BV is known to contain many active components, including peptides (e.g., melittin and apamin), enzymes (e.g., phospholipase A2 (PLA2)), and small molecules (e.g., histamine). Recent studies suggested further that BV and BV-derived active components might have potent therapeutic effects on refractory immunological and neurodegenerative diseases including allergic disorders, autoimmune diseases, amyotrophic lateral sclerosis (ALS), and Parkinson’s disease (PD) [3,6,7,8,9], however well-controlled, randomized clinical studies are still insufficient.
In this review, the underlying mechanisms of BV-induced regulation of immune responses as well as of neuronal and glial pathology in refractory immunological and neurological diseases will be discussed, based mainly on the articles that have been published in the last decade.

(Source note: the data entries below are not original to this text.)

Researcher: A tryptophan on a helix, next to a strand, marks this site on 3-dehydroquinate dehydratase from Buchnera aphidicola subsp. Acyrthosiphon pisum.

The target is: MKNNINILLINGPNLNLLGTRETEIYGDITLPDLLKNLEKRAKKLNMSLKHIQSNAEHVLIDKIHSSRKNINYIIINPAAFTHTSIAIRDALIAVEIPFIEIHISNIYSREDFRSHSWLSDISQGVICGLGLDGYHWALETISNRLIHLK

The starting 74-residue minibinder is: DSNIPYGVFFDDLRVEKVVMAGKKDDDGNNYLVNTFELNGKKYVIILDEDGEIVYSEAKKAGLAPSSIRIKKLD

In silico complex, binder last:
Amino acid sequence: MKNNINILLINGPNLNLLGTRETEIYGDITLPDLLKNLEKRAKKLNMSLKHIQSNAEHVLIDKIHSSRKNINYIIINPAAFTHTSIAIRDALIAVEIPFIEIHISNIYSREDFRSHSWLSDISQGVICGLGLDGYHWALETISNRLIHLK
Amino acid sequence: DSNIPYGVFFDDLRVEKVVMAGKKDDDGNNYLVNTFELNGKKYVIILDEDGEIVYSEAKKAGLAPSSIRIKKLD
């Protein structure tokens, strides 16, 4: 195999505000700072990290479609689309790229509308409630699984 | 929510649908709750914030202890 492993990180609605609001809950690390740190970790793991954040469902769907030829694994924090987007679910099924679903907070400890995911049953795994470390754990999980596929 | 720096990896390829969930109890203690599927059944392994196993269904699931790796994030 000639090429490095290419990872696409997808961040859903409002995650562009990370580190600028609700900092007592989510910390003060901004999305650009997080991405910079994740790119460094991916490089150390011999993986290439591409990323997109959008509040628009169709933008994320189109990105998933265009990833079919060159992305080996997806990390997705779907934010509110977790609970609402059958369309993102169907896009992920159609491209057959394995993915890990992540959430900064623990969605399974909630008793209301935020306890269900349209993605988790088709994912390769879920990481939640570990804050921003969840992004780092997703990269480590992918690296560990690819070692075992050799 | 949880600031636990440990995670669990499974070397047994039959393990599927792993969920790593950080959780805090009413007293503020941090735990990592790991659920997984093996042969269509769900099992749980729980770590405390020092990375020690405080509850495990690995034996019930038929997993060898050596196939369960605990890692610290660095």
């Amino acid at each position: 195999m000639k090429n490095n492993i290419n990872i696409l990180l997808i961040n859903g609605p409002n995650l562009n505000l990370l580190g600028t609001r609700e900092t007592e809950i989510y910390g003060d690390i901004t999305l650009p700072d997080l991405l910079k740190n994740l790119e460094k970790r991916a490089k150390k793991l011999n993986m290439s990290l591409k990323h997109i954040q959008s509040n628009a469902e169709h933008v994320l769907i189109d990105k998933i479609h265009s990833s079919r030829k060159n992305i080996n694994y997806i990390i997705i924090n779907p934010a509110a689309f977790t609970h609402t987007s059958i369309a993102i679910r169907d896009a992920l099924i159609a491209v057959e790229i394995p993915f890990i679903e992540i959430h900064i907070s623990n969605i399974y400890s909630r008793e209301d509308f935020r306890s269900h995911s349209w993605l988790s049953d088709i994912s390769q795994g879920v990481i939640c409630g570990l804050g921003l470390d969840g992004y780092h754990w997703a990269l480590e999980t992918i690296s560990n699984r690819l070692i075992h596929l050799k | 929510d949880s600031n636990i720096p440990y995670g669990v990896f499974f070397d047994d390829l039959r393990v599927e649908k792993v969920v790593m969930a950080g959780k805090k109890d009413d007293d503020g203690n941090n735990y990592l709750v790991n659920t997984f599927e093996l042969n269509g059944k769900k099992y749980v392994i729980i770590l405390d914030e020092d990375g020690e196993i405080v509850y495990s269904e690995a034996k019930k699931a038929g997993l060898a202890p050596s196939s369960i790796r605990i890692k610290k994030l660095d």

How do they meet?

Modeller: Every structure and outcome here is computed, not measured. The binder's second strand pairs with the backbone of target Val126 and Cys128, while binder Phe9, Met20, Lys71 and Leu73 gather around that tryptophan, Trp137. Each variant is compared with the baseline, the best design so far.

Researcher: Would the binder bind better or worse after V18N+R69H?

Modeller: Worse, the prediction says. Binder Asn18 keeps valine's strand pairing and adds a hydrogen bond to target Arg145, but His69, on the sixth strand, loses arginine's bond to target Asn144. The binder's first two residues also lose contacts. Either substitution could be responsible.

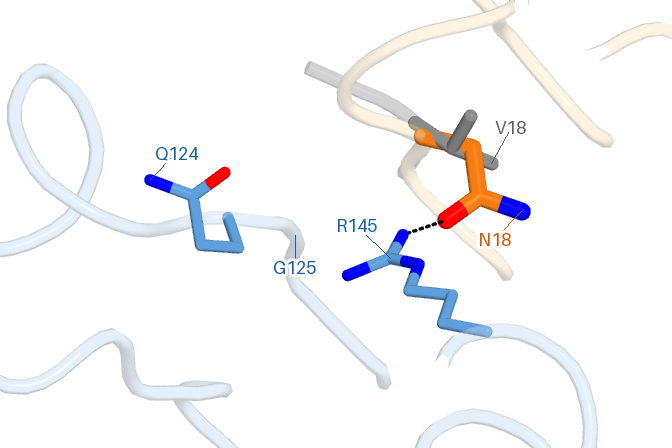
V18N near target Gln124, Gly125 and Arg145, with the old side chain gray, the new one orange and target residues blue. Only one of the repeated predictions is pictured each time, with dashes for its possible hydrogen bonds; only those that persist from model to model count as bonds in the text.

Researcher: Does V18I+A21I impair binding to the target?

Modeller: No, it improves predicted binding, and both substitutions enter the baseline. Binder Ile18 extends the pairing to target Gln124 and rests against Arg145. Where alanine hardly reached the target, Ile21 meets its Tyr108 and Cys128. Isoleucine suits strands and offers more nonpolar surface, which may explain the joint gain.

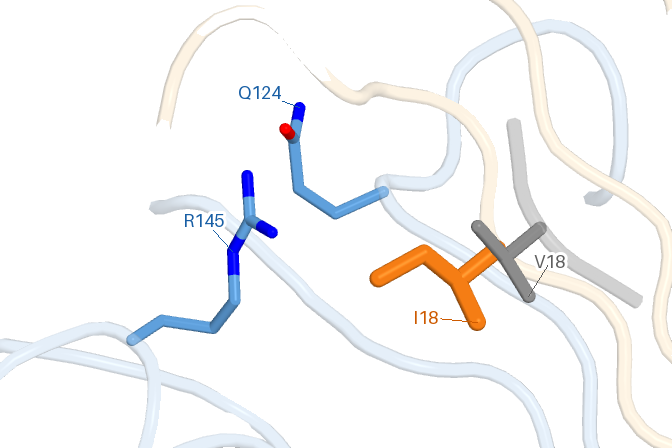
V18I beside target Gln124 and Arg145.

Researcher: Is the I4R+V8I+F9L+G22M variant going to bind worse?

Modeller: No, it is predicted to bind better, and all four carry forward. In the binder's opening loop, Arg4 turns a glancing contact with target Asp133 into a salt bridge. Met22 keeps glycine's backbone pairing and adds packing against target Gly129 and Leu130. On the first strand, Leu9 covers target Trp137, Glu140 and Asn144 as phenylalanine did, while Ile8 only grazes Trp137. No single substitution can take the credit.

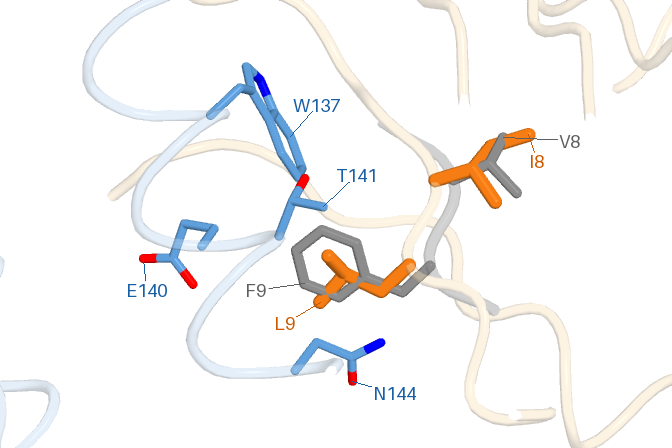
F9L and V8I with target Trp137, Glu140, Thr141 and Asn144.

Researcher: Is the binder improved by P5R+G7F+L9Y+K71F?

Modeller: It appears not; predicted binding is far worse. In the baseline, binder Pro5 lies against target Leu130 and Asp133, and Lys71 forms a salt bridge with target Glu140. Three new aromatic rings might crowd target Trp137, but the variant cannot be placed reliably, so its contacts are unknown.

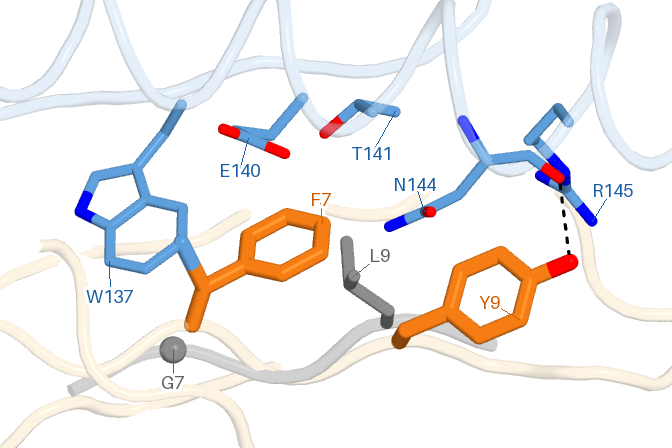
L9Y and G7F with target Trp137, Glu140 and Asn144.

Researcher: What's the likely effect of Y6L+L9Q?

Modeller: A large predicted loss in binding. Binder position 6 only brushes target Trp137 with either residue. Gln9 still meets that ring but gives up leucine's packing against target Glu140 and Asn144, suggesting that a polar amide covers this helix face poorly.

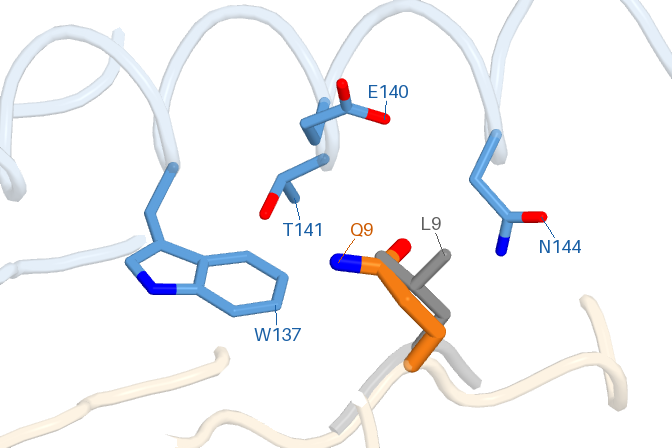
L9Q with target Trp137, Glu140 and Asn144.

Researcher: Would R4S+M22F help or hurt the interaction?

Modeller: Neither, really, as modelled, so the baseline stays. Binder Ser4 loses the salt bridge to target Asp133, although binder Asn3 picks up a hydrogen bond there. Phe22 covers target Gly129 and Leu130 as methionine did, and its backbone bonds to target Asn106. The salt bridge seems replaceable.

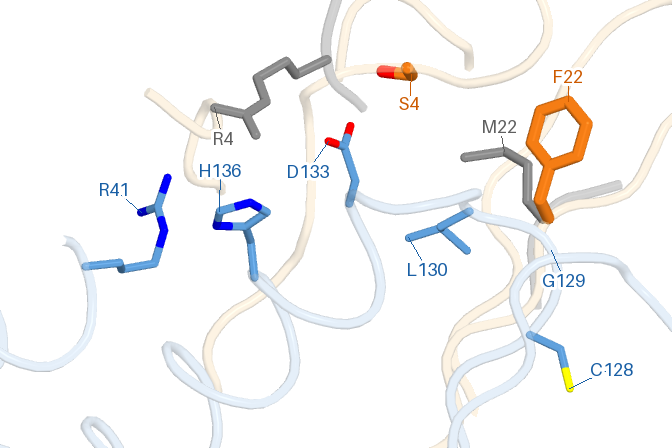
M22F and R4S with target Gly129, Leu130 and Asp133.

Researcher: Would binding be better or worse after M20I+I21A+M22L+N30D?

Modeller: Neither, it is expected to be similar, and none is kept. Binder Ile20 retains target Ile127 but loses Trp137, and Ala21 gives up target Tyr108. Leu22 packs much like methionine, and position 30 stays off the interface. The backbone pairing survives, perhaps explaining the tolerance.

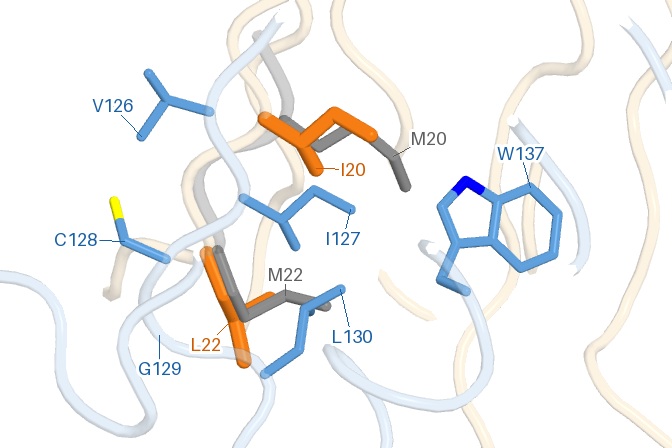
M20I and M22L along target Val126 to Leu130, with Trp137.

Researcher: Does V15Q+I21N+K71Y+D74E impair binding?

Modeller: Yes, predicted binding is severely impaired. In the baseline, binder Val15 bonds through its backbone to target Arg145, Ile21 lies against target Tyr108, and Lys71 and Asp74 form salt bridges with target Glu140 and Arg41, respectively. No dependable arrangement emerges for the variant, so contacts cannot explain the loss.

In addition, the therapeutic effects and mechanisms of BV-derived active components, especially focusing on PLA2, melittin and apamin will be introduced. Finally, we will comment on the future perspectives in the research area of BV therapy.
Conclusions and Perspectives
In this review, we introduced the therapeutic effects of BV and its major components on immunological and neurological diseases, and discussed its underlying mechanisms. We propose that BV is a strong immune modulator that may subsequently affect the CNS glia and neurons.
BV also seems to play a role in maintaining homeostasis in our body’s immune system and nervous system, because BV therapy can regulate two immunologically opposite conditions, i.e., allergic disorders (Th2 dominant) and autoimmune diseases (Th1 dominant).
It remains to be understood how the same treatments of BV or BV-derived active components could modulate both conflicting diseases. Thus, other T cell populations, such as Th17 cells and Tregs, have emerged as a key players in BV-induced modulation of immune and nervous system. Th17 cells are known to play an important role in the pathogenesis of autoimmune, as well as allergic, diseases [46,47].
In contrast, Tregs inhibits activation of both Th1 and Th2 cells, and of Th17 cells, thereby suppressing autoimmune and allergic diseases [11,35]. Indeed, several recent studies reported that BV or bvPLA2 could upregulate peripheral Tregs and/or suppress Th17 responses in various animal models of both diseases [3,8,36,37,48]. Further studies on this issue might shed light on our understandings of such homeostatic therapeutic effects of BV.
In addition, it should be noted that BV is called a “double-edged sword” having nociceptive and anti-nociceptive effects [49], and BV itself could act as a strong allergen. BV induces the release of either of histamine or leukotriene C4 in skin of beekeepers [50], and bvPLA2, the major allergen of BV components [51,52], induces a PLA2-specific IgE immune responses in mice [53], although BV- and bvPLA2-induced Th2 cell immunity and specific IgE production might be protective [54,55].
We also observed that a high dose of BV (2.5 mg/kg, s.c.) treatment could exacerbate oxaliplatin-induced neuropathic pain in rats, whereas low doses of BV (0.25 and 1.0 mg/kg, s.c.) strongly alleviate pain [56]. Thus, the optimal dose and treatment method without side effects should be determined in each disease conditions. Future studies including experimental elucidation of detailed cellular/molecular mechanisms, and well-controlled, randomized clinical trials will lead to a potential therapeutic alternative for treating refractory immunological and neurological diseases.